Why Jesus? – Part Two

Yesterday, we started on a month-long quest to answer the question: why did Jesus live? You really need to read that post to set the scene for what we’re doing. Because today, we begin telling Israel’s story, in order to work out what where the story was up to – and what Israel was expecting to happen next – when Jesus arrived. And to tell that story, we need to go back to the start of the Old Testament, and look at some of the key passages that give the framework for Israel’s story.

Footnote: some of the material in the next few days follows Scot McKnight’s outline of Israel’s story, from his book The Blue Parakeet.

Created to be image-bearers

In the beginning, God created the world – and humanity to rule over it as his vice-regent. We were to bear God’s image to the rest of creation:

Gen 1:26-27 Then God said, “Let us make humankind in our image, in our likeness, so that they may rule over the fish in the sea and the birds in the sky, over the livestock and all the wild animals, and over all the creatures that move along the ground.” So God created humankind in his own image, in the image of God he created them; male and female he created them.

We were created to be at one with God, with each other (male and female), and with the rest of creation.

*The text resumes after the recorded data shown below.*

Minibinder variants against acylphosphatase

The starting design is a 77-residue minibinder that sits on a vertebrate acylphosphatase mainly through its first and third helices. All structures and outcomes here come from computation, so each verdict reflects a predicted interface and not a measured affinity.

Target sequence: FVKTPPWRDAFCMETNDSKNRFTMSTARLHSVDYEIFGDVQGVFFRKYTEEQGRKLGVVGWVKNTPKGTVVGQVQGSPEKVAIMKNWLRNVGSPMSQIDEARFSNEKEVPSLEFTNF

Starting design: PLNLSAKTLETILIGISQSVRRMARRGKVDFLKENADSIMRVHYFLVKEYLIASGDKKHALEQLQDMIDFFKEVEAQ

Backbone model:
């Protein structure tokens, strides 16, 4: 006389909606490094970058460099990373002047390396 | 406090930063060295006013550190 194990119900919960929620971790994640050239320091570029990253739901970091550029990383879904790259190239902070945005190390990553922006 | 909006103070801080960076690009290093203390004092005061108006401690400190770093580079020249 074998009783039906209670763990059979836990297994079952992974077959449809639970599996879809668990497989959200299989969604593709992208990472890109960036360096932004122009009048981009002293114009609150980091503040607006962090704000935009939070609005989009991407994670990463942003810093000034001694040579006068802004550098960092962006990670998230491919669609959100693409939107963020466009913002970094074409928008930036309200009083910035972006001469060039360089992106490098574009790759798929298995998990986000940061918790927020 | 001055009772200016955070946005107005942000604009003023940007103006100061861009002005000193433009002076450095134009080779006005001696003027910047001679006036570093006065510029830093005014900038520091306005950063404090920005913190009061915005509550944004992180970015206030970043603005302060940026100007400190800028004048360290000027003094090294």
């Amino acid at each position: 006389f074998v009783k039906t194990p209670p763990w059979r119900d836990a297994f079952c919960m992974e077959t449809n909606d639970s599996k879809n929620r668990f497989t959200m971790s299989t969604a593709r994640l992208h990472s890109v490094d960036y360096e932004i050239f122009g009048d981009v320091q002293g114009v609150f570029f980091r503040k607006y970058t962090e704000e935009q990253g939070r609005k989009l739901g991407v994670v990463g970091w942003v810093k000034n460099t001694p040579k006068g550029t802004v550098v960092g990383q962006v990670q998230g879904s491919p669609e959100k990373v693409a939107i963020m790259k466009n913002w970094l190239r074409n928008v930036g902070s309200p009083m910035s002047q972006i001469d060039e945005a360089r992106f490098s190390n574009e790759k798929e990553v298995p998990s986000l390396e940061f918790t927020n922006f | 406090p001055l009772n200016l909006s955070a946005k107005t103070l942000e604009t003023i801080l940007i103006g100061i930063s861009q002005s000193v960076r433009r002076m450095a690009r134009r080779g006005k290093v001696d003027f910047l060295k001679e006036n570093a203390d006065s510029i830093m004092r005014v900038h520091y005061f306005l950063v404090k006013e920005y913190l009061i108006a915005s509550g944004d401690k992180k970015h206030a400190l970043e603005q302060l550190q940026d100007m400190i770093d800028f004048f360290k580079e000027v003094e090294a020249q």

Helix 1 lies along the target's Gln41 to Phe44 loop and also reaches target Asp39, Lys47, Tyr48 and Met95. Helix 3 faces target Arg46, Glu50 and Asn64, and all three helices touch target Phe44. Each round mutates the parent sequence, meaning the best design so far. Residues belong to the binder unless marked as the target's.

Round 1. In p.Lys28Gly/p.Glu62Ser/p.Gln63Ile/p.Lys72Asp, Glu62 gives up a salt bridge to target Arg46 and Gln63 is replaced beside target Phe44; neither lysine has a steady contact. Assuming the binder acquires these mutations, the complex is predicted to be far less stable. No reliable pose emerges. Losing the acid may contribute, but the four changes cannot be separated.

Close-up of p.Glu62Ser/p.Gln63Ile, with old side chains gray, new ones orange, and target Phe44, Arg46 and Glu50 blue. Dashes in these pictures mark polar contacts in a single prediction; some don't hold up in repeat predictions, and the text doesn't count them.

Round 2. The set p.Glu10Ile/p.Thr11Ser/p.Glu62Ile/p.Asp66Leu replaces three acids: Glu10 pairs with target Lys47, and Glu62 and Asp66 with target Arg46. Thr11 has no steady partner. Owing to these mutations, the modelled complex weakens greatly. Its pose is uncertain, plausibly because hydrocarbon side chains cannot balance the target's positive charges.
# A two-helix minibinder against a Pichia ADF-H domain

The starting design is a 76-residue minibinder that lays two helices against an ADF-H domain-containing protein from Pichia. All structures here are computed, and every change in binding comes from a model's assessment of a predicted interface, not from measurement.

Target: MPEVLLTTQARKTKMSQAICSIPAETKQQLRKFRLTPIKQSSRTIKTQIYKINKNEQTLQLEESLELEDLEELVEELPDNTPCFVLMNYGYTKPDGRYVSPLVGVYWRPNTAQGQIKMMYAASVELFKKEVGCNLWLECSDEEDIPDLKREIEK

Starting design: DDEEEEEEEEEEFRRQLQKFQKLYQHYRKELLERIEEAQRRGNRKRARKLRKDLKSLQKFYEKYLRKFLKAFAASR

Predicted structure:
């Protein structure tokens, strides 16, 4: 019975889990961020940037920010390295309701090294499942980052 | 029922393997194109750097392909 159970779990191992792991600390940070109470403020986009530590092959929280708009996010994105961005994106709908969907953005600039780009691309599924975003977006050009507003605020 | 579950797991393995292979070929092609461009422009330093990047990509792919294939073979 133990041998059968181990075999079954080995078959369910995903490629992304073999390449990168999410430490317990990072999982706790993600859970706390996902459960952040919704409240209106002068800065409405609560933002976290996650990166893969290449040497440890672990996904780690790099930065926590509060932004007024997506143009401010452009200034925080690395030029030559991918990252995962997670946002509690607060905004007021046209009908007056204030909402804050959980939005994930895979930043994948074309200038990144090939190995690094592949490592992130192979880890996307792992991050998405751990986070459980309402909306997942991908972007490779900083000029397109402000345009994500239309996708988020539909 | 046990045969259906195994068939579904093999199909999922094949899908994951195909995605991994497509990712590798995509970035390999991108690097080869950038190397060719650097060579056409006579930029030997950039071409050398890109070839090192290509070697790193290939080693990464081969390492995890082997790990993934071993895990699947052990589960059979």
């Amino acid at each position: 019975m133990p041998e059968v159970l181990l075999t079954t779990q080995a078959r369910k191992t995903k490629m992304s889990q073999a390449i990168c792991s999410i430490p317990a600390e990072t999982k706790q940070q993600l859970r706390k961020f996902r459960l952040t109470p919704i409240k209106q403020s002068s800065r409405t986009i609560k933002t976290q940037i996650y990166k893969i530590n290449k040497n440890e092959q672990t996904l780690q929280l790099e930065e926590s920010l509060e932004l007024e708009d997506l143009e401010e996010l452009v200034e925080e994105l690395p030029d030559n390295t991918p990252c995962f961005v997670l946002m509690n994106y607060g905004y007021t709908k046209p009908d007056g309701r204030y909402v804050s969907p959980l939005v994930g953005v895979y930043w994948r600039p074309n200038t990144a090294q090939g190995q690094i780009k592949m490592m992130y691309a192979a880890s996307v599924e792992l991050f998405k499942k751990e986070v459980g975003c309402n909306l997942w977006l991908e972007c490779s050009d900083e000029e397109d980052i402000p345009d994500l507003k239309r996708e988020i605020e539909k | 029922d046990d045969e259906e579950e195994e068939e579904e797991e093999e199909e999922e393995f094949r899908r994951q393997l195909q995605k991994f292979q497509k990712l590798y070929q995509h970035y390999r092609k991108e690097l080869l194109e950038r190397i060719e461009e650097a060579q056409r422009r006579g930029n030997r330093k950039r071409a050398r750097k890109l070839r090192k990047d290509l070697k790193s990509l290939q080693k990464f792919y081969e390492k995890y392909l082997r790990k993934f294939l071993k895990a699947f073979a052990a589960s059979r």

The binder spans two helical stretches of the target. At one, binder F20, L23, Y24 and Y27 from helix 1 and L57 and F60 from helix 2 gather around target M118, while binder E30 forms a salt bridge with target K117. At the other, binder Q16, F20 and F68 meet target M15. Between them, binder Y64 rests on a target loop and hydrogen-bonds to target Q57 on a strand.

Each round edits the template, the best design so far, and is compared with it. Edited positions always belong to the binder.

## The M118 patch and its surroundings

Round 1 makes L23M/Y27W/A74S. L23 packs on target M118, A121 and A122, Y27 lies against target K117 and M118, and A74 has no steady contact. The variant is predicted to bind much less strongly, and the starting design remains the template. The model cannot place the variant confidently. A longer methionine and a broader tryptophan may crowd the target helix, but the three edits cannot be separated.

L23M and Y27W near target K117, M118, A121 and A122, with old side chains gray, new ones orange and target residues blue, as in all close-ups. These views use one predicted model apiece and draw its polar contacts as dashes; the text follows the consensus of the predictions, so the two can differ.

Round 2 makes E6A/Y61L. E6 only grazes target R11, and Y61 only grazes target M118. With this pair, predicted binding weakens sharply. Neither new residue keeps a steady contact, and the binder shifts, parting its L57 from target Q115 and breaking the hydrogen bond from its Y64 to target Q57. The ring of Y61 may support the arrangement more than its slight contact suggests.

That’s the way God intended his world to be: his image-bearers living in perfect community. And it’s the longing of all creation to return to that state, because (as we know), it didn’t stay this way for long…

Broken image-bearers

Because we weren’t content to rule over creation under God.

Gen 2:16-17 And the LORD God commanded the man, “You are free to eat from any tree in the garden; but you must not eat from the tree of the knowledge of good and evil, for when you eat from it you will certainly die.”

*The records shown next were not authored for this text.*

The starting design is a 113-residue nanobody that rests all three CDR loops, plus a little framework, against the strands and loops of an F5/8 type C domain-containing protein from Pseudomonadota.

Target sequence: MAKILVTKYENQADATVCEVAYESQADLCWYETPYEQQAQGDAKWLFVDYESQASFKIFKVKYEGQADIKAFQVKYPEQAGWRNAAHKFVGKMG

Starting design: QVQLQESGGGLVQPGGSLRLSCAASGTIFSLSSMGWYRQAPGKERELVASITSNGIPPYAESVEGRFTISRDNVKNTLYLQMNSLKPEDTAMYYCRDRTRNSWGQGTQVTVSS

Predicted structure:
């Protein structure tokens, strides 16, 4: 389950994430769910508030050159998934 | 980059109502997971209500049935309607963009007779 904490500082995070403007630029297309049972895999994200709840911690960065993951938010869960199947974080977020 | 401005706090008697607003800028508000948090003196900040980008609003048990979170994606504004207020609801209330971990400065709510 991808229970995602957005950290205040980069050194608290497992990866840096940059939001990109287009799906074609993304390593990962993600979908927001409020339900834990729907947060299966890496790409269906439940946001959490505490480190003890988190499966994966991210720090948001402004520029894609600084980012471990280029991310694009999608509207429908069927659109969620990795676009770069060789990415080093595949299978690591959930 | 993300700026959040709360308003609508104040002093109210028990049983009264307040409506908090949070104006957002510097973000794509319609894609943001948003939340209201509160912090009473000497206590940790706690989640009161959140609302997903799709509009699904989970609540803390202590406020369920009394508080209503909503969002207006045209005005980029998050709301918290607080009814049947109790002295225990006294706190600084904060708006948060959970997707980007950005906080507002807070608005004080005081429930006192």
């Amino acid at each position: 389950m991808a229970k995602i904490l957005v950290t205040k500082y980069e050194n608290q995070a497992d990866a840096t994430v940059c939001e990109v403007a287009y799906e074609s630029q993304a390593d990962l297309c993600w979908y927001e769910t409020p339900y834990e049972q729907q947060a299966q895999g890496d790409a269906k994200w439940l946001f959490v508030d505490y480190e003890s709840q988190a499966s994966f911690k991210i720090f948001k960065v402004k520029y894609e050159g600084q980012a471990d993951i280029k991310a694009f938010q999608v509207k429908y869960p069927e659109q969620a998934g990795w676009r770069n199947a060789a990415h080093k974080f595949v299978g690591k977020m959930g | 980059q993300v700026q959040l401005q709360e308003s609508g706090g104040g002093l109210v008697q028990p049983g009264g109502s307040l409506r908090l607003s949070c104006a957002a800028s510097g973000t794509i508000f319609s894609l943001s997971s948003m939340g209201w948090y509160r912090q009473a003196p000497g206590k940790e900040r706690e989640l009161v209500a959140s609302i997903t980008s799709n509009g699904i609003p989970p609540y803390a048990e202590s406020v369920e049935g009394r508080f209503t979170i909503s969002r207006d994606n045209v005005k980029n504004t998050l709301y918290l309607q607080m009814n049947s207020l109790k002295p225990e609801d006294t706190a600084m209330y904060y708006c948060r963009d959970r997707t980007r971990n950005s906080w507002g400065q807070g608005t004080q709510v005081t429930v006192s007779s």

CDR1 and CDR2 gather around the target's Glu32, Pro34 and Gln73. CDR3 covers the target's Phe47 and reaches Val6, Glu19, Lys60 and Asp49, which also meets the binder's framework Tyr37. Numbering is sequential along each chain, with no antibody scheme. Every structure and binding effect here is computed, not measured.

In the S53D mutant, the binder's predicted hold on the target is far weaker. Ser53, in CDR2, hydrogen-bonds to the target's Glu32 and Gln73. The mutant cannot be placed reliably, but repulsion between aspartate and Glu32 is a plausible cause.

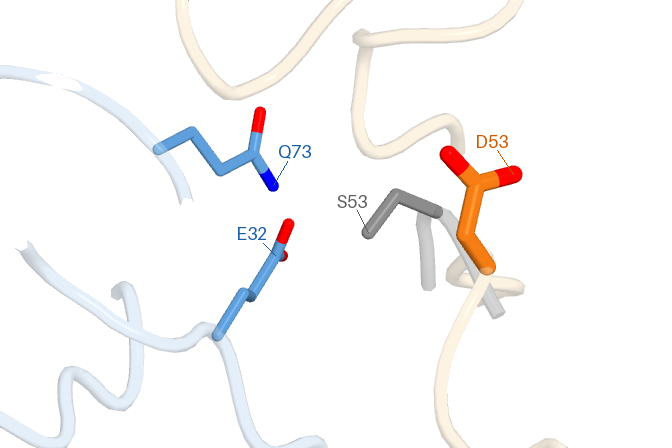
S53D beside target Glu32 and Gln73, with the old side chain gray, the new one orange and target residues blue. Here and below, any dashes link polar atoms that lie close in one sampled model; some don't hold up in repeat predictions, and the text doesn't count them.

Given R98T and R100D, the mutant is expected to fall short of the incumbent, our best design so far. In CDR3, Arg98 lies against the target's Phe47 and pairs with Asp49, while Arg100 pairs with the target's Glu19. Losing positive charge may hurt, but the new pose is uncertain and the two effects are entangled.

In other words: I’ve given you a lot of freedom as my image-bearer in the world, just don’t try to take my place as the one who determines what is good and what is evil. But this wasn’t enough. We broke this one rule, because we wanted to be “gods” ourselves:

Gen 3:4-5 “You will not certainly die,” the serpent said to the woman. “For God knows that when you eat from it your eyes will be opened, and you will be like God, knowing good and evil.”

This was nothing short of a rejection of God and the way he’d set up his world. It’s like telling God that we wanted him gone from the picture, so we could run the show ourselves. (Or like telling our father we wanted our inheritance now, but more on that story later.)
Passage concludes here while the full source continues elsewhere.